(Material for the task Opens)

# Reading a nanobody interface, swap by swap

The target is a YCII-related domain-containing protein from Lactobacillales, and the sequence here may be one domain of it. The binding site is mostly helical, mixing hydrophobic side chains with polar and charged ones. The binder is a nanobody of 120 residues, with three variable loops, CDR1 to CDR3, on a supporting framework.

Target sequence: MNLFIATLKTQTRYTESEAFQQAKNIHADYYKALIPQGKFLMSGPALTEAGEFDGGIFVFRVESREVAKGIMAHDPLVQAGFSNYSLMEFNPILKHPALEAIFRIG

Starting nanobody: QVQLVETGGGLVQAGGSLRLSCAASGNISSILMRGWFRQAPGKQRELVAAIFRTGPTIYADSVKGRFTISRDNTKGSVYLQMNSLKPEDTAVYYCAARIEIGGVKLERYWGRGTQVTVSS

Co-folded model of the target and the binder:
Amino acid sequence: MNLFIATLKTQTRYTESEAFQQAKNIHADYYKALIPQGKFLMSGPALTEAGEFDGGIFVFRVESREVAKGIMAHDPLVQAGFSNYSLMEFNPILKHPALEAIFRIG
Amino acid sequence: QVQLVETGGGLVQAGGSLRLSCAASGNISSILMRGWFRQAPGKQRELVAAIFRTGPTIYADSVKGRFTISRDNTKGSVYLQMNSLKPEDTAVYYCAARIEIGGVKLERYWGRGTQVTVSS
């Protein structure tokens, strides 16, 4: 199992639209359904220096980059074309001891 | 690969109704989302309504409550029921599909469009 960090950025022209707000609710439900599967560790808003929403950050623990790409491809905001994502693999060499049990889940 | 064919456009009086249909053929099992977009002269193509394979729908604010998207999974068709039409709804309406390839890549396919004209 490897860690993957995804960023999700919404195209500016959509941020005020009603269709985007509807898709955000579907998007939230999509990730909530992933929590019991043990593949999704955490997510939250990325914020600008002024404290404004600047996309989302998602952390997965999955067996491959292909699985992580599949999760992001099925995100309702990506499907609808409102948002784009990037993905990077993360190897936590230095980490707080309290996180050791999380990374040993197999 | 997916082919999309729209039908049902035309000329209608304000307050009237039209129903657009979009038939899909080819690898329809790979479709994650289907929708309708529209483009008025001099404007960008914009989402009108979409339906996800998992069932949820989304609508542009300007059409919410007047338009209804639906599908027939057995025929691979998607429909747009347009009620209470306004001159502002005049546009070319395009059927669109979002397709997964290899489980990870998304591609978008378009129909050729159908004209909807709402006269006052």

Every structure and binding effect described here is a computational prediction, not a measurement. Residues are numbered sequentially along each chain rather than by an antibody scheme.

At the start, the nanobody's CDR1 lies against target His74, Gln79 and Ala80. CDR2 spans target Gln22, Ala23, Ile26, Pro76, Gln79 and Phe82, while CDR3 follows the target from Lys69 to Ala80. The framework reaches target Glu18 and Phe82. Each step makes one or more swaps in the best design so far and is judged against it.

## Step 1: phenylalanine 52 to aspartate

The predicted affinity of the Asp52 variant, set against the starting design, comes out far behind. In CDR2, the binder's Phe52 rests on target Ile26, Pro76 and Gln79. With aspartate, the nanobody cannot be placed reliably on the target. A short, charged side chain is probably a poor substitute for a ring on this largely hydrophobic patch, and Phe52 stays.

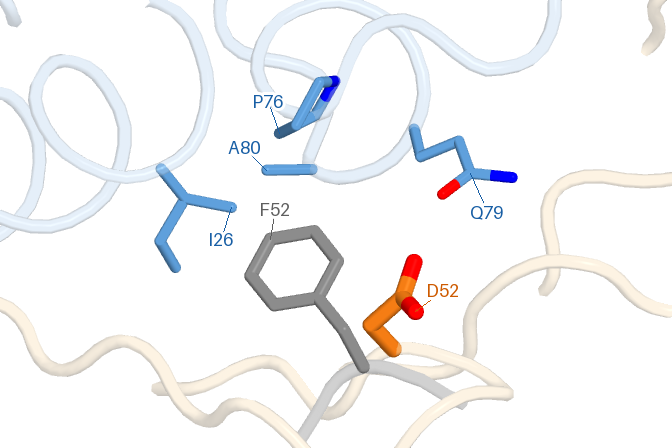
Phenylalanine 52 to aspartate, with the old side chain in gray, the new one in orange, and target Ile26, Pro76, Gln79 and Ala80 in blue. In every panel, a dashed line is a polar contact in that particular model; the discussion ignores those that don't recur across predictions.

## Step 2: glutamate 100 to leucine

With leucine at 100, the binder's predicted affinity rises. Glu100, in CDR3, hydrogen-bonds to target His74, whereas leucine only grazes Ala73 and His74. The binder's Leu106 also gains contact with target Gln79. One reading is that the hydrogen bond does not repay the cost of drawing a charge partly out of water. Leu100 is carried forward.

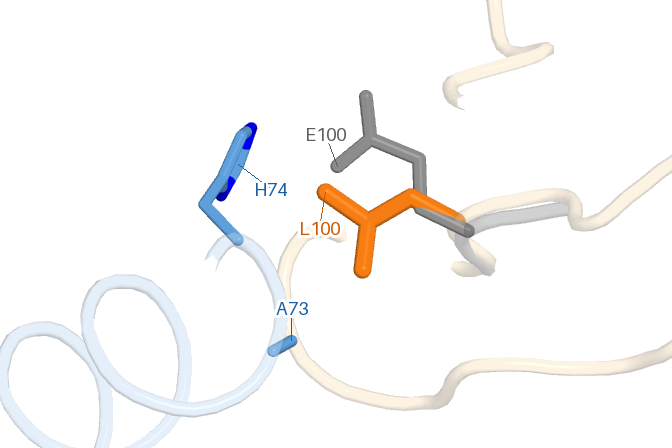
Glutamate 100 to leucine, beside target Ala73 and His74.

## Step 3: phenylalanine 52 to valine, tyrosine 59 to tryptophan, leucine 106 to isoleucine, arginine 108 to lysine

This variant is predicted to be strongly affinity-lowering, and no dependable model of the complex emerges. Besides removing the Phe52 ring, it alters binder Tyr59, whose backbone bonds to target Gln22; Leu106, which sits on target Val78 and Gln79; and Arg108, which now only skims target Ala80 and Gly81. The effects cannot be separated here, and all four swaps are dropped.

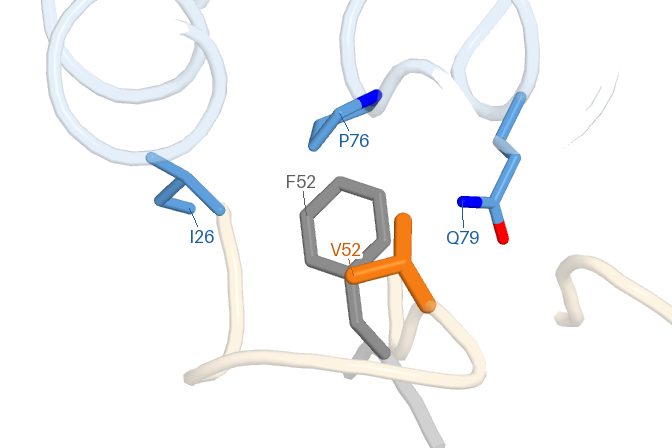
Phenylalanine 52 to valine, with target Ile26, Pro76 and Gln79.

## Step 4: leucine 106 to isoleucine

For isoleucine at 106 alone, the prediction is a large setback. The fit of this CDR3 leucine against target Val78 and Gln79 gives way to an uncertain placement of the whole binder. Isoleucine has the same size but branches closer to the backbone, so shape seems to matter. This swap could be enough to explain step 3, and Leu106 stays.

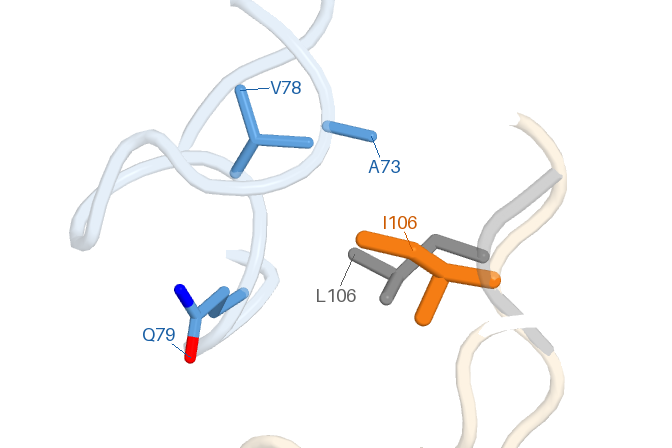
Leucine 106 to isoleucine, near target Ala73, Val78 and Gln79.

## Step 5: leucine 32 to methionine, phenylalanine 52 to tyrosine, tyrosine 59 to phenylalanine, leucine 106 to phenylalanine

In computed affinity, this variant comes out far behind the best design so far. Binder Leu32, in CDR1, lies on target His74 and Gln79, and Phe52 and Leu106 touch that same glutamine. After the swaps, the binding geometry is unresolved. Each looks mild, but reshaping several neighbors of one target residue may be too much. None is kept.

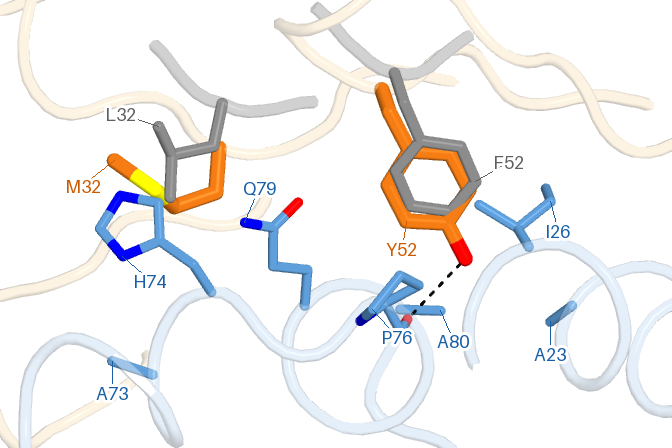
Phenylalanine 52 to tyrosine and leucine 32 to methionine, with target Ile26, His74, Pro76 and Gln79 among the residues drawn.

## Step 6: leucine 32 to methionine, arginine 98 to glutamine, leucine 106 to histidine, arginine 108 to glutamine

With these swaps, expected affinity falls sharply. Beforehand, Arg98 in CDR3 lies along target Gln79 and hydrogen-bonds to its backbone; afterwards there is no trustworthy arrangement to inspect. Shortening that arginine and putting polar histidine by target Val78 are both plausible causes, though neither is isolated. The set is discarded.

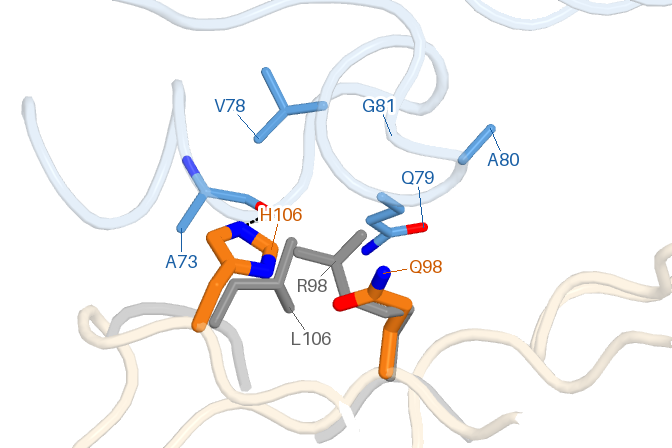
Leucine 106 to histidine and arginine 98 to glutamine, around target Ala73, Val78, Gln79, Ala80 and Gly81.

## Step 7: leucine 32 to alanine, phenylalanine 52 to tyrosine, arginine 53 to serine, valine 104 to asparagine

(Material for the task Closes)

> [What to do] From the material above, copy exactly the lines between the line holding "## Step 6: leucine" and the line holding "With these swaps, expected", inclusive, and only those.

> [Response to this exercise]
## Step 6: leucine 32 to methionine, arginine 98 to glutamine, leucine 106 to histidine, arginine 108 to glutamine

With these swaps, expected affinity falls sharply. Beforehand, Arg98 in CDR3 lies along target Gln79 and hydrogen-bonds to its backbone; afterwards there is no trustworthy arrangement to inspect. Shortening that arginine and putting polar histidine by target Val78 are both plausible causes, though neither is isolated. The set is discarded.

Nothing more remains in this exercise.